→ EXERCISE PROMPT: Reproduce the entries below exactly, but only from the line containing "Leucine (orange) in" to the line containing "Methionine goes in", inclusive.

Start of GIVEN ENTRIES

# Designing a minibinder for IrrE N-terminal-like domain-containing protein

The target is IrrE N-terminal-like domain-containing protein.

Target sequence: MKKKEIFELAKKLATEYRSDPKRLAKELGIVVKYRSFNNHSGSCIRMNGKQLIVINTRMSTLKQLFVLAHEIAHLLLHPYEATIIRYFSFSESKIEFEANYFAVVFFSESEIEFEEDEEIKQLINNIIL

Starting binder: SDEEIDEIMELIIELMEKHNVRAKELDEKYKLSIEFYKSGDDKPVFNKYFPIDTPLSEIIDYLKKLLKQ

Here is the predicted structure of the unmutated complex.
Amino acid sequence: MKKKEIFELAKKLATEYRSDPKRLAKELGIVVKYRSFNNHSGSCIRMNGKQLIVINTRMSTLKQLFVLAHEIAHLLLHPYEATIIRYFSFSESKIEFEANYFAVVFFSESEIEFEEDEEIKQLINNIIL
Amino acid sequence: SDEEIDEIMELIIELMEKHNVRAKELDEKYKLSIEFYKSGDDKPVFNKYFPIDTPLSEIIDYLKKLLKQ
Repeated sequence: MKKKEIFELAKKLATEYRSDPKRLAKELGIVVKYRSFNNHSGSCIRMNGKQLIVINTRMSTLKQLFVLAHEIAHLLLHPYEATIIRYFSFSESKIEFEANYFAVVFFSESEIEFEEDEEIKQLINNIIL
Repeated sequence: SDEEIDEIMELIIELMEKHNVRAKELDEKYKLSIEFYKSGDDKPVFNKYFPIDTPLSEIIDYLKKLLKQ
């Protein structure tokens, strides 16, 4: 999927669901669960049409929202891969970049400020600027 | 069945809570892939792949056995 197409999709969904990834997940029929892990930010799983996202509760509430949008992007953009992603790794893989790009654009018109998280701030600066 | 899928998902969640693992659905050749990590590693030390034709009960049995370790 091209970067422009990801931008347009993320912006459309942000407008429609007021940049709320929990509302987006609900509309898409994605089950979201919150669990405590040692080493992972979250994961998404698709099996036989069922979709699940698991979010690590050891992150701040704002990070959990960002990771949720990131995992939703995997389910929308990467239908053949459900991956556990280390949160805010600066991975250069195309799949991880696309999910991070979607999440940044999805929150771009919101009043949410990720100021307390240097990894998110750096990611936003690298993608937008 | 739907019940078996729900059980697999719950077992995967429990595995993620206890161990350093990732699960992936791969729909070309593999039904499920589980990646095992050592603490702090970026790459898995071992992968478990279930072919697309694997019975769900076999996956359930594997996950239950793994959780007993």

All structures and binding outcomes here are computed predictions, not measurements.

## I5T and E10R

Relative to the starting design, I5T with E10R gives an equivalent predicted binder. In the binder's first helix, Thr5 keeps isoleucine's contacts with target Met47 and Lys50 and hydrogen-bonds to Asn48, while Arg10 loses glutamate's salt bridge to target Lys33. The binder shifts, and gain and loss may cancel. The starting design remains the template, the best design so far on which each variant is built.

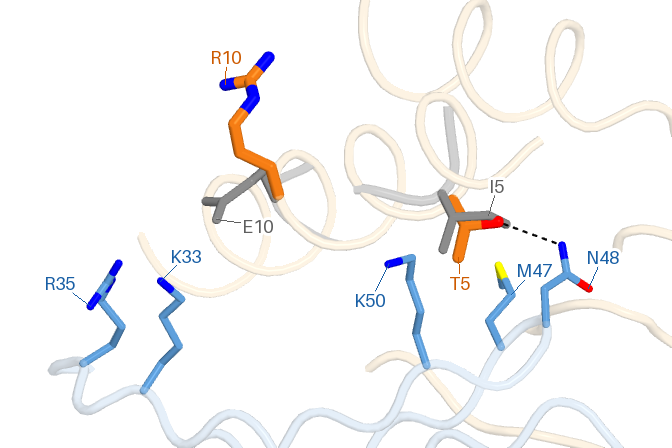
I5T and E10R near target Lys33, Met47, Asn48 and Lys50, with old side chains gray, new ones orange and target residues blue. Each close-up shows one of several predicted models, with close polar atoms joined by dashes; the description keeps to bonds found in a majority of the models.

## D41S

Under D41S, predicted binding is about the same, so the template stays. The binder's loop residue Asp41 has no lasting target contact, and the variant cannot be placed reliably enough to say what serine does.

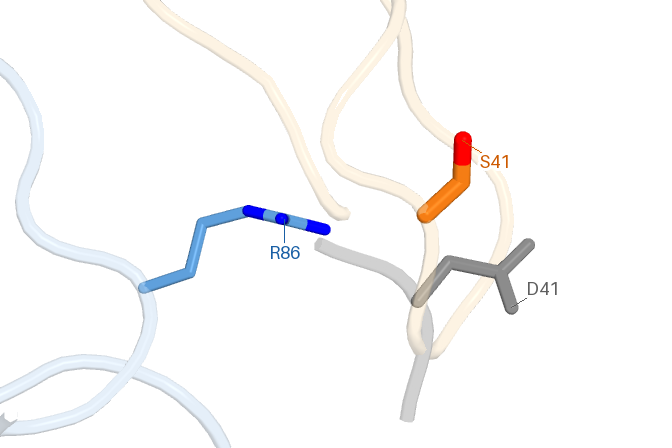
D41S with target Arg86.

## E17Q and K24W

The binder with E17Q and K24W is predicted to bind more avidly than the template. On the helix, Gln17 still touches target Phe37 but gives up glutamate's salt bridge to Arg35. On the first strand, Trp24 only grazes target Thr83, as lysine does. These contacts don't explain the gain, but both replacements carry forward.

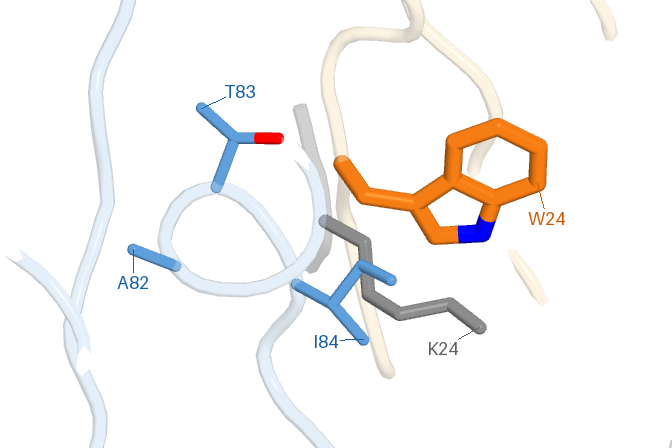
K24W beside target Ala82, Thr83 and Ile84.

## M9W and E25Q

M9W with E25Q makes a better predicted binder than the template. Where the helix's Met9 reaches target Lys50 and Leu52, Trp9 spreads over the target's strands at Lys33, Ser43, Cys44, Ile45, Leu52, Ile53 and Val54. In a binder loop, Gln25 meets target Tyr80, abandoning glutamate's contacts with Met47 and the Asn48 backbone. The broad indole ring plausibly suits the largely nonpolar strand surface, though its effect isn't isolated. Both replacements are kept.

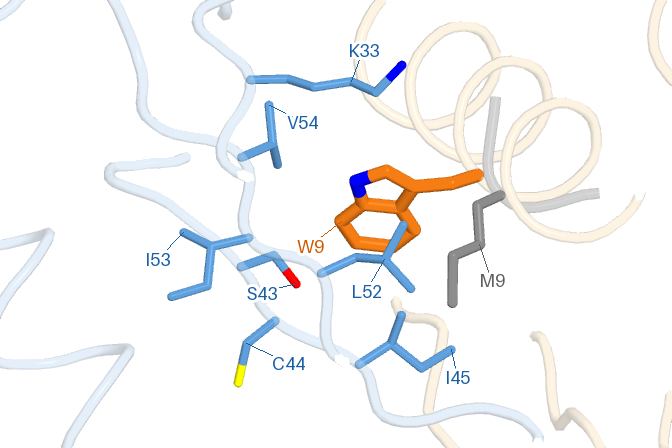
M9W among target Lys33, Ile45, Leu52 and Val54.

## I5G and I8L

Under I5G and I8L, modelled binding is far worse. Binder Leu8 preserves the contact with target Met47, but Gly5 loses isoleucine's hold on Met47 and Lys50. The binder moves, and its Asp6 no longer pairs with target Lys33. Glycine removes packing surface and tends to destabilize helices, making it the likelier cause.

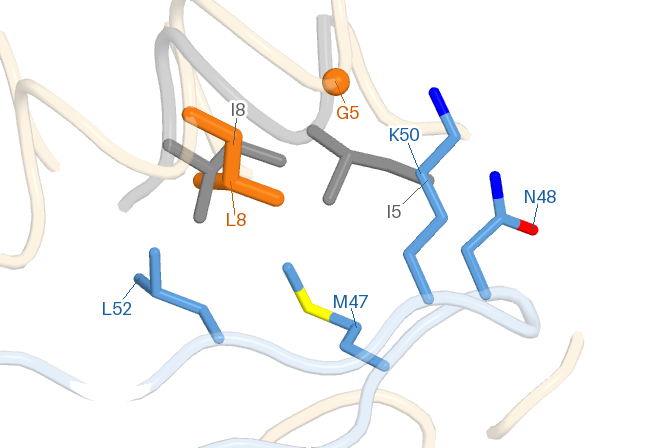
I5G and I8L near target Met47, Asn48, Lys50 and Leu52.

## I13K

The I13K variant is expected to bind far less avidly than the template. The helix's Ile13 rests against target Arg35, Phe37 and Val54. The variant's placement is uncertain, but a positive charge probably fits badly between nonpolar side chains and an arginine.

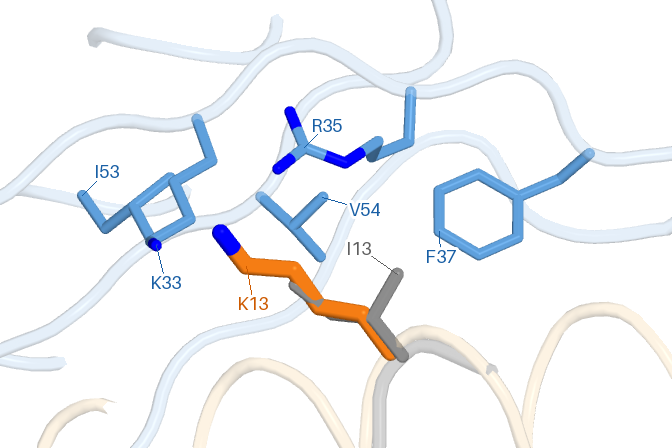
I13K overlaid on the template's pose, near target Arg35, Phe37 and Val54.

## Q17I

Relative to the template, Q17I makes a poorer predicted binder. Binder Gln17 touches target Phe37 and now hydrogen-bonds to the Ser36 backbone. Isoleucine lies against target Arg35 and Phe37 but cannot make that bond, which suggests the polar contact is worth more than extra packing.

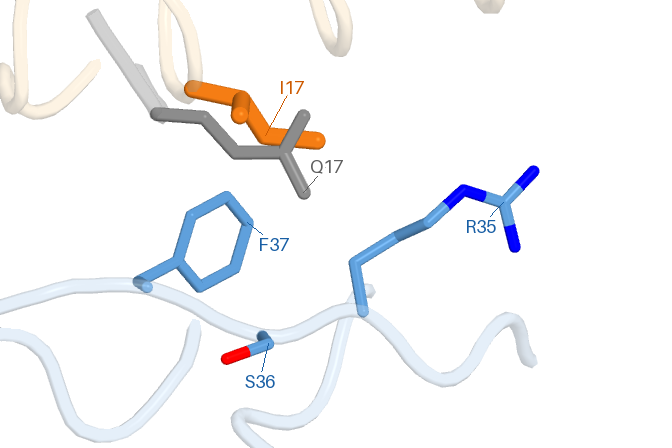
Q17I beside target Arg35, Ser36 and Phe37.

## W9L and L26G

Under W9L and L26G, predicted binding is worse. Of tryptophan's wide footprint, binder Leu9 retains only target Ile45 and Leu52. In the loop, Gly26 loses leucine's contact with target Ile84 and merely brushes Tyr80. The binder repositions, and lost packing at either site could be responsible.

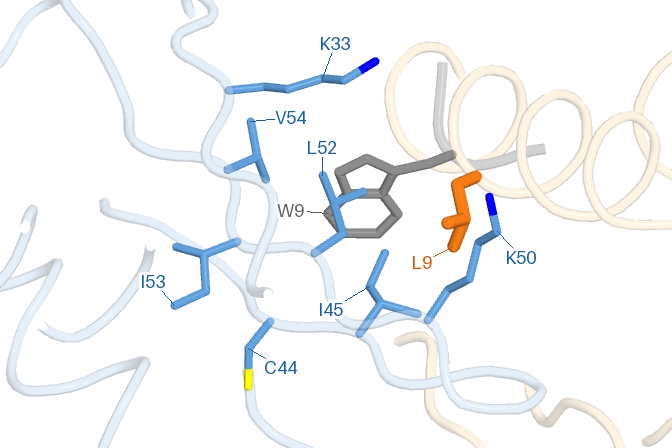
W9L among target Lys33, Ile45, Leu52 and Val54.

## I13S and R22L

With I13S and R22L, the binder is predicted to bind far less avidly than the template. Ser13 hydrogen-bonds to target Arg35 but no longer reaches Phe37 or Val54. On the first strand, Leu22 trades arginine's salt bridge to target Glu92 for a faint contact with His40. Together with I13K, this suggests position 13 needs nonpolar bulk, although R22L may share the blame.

End of GIVEN ENTRIES
Start of GIVEN ENTRIES

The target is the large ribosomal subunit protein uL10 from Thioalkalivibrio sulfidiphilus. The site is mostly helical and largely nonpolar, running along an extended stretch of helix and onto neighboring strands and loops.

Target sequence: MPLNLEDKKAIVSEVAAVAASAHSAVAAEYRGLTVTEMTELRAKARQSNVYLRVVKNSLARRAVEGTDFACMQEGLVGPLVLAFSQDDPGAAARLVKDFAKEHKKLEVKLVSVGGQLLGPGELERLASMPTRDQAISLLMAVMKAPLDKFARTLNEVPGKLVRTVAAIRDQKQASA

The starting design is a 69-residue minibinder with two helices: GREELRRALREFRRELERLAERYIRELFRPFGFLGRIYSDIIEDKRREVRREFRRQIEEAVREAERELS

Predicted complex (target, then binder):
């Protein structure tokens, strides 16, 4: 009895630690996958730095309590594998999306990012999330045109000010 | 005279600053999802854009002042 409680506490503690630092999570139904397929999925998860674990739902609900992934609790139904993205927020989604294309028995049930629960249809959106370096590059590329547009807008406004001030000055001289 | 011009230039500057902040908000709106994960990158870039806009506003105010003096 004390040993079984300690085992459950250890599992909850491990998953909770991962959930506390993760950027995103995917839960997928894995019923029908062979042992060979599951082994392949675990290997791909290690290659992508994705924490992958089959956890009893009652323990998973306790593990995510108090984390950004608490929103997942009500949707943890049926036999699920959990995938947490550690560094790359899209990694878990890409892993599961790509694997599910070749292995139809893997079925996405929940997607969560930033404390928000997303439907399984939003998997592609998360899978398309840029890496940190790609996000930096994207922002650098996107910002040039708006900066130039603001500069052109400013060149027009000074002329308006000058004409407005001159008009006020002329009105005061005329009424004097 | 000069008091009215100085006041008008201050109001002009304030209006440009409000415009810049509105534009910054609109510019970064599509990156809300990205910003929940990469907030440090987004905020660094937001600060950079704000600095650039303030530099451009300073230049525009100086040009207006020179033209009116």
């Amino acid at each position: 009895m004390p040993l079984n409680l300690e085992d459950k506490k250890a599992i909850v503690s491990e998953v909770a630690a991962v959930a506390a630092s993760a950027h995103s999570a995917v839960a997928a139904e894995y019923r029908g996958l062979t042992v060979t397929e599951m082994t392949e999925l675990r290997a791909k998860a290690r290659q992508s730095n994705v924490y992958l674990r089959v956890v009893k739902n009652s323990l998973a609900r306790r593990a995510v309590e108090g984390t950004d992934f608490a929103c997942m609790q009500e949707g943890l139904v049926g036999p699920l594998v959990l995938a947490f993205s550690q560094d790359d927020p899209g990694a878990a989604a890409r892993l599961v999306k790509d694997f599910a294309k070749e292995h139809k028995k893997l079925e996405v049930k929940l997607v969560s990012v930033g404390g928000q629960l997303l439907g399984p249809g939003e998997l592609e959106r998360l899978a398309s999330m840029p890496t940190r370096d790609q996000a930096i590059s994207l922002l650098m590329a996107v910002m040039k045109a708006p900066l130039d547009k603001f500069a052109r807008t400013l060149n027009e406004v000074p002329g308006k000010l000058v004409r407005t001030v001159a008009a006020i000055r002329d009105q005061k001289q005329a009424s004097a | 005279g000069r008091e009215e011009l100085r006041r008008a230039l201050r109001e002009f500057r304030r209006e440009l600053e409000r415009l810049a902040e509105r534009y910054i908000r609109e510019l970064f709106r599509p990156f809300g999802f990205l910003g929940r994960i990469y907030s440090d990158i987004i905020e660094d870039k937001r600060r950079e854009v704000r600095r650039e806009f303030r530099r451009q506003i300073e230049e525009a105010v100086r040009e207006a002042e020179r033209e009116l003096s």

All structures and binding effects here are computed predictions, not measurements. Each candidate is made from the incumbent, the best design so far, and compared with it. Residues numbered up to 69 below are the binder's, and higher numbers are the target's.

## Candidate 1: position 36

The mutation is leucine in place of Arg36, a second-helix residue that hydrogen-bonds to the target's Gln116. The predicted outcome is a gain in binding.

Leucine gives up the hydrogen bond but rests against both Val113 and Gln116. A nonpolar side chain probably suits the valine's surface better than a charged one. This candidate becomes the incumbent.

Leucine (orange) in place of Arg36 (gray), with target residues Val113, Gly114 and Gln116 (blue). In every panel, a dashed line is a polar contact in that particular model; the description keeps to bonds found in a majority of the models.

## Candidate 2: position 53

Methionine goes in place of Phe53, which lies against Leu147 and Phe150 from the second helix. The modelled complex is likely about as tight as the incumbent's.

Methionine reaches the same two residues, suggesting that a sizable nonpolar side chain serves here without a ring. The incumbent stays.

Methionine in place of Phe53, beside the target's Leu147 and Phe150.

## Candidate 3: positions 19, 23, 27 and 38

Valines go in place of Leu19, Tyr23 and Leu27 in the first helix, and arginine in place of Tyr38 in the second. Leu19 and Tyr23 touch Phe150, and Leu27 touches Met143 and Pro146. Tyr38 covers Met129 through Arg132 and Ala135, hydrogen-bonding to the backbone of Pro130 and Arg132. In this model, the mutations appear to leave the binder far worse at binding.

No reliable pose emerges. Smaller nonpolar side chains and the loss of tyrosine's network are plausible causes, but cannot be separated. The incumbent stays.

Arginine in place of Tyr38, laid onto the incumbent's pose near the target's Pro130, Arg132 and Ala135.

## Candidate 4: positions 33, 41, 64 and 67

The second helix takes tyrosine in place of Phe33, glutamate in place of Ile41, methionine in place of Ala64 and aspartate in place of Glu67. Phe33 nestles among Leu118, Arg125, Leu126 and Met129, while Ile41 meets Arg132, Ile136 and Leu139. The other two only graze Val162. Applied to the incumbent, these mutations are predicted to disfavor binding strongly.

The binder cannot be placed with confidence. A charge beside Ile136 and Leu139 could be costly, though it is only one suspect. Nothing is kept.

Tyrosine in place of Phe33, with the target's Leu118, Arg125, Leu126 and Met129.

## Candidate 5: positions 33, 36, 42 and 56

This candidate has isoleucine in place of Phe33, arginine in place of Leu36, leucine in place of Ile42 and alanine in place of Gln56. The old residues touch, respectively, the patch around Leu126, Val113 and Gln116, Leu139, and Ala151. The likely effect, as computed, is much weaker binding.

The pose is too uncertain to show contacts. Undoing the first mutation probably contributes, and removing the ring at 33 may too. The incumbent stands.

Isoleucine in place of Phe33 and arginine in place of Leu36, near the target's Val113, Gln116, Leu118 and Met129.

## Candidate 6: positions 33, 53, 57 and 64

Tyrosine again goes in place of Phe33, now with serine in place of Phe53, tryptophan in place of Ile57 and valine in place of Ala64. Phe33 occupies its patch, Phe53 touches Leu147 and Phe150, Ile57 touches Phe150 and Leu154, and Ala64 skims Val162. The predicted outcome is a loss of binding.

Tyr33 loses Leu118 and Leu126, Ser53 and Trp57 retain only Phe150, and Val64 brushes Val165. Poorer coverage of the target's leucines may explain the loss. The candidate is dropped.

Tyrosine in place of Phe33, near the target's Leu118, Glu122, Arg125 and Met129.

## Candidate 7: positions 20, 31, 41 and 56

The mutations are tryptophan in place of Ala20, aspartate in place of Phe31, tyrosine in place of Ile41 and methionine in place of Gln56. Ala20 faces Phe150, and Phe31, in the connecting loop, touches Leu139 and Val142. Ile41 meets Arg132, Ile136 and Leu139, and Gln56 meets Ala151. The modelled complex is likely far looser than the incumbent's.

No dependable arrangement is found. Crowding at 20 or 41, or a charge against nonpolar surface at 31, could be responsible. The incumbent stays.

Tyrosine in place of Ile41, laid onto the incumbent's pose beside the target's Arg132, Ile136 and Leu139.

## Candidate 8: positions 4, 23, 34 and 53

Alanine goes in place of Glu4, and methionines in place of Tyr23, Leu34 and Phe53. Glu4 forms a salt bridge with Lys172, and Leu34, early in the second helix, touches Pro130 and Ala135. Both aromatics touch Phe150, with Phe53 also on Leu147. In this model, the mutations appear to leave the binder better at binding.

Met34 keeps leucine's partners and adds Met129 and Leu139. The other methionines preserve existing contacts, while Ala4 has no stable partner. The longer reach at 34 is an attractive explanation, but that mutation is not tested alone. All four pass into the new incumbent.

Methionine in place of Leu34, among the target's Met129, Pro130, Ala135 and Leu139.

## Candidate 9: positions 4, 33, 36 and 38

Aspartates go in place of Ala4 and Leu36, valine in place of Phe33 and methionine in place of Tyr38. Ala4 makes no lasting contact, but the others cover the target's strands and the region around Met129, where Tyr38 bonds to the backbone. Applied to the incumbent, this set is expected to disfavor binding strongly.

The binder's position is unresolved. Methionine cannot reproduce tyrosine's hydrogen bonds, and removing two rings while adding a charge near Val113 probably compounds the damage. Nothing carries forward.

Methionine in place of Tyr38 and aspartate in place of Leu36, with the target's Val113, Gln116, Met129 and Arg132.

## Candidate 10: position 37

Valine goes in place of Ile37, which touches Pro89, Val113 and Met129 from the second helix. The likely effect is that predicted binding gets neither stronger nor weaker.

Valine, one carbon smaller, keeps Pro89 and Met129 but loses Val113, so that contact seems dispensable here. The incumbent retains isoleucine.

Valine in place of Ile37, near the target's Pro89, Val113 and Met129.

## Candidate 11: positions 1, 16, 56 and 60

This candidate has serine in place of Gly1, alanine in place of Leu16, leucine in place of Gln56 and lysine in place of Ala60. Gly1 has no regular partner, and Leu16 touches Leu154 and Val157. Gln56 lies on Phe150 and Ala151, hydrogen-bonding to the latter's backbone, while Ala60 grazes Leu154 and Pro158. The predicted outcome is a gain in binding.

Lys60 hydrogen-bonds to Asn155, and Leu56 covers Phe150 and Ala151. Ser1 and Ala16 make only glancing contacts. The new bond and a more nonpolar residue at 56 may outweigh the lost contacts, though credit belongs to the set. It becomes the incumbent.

End of GIVEN ENTRIES
Start of GIVEN ENTRIES

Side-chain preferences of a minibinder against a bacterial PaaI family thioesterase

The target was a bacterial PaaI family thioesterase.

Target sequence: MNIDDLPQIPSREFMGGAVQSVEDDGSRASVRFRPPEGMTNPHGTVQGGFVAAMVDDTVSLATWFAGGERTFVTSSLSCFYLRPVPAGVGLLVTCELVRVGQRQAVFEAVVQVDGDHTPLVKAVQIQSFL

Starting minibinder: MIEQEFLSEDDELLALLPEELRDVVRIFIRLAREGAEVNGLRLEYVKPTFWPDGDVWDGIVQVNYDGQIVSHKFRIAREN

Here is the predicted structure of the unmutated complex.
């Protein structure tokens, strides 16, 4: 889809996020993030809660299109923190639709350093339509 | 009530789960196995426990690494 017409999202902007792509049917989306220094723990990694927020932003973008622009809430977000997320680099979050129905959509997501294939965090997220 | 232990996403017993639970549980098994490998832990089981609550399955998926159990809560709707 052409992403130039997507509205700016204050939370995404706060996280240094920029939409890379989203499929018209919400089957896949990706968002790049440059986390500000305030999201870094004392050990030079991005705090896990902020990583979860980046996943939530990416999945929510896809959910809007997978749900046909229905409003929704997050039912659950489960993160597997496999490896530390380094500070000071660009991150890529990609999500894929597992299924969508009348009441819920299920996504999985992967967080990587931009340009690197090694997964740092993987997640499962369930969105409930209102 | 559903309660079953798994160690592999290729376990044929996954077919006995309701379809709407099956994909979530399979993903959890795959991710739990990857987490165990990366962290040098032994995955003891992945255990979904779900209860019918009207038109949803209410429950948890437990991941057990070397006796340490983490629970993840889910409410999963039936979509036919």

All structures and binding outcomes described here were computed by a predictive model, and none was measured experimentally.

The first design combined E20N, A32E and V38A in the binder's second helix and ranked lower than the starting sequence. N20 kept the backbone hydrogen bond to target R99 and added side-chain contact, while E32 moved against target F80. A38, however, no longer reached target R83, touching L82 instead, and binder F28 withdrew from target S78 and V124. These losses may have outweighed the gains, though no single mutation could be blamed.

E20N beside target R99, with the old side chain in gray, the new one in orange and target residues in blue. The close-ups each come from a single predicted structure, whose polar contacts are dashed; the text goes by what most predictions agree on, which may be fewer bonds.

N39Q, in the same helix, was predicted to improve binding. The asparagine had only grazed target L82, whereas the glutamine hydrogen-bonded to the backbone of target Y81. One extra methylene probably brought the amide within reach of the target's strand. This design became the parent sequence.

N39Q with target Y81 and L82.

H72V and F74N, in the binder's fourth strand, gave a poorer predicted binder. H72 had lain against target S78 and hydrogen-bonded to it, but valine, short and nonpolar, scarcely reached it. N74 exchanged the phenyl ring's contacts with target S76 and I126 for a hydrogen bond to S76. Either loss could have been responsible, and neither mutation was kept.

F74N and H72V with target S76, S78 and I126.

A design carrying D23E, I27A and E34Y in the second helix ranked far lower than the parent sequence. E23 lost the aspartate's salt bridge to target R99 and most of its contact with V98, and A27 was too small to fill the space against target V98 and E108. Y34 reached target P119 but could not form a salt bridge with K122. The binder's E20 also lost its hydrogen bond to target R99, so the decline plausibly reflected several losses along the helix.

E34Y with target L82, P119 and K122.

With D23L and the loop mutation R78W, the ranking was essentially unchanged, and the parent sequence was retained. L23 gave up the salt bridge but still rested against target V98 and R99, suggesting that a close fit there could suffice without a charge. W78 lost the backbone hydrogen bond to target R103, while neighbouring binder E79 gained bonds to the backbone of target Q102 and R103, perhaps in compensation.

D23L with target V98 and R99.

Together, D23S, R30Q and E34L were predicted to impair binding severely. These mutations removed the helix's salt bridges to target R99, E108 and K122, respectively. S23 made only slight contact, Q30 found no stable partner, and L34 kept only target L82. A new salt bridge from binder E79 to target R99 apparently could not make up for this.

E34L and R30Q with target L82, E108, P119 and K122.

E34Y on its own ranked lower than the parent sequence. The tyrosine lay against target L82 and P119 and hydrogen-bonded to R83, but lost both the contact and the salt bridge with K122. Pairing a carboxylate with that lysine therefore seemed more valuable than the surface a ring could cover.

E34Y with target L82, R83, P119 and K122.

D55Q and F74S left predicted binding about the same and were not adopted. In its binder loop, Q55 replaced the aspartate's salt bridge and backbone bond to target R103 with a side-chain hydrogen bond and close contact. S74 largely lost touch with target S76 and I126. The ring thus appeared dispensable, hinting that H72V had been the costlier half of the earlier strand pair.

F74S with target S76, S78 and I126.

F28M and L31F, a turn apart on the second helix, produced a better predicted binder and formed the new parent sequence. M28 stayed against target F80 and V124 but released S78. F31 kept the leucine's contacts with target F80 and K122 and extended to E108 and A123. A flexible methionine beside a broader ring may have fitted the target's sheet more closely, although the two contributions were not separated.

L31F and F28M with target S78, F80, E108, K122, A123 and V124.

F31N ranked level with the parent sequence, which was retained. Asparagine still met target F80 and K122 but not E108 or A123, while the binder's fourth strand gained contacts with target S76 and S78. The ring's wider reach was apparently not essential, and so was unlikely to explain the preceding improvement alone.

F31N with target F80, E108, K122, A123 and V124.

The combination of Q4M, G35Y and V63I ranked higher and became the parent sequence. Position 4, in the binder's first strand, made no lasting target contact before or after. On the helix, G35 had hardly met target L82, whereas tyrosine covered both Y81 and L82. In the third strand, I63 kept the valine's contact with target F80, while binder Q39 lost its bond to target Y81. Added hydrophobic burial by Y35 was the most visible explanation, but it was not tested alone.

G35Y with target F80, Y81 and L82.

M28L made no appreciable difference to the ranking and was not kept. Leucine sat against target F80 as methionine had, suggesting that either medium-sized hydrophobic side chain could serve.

End of GIVEN ENTRIES

→ RESPONSE:
Leucine (orange) in place of Arg36 (gray), with target residues Val113, Gly114 and Gln116 (blue). In every panel, a dashed line is a polar contact in that particular model; the description keeps to bonds found in a majority of the models.

## Candidate 2: position 53

Methionine goes in place of Phe53, which lies against Leu147 and Phe150 from the second helix. The modelled complex is likely about as tight as the incumbent's.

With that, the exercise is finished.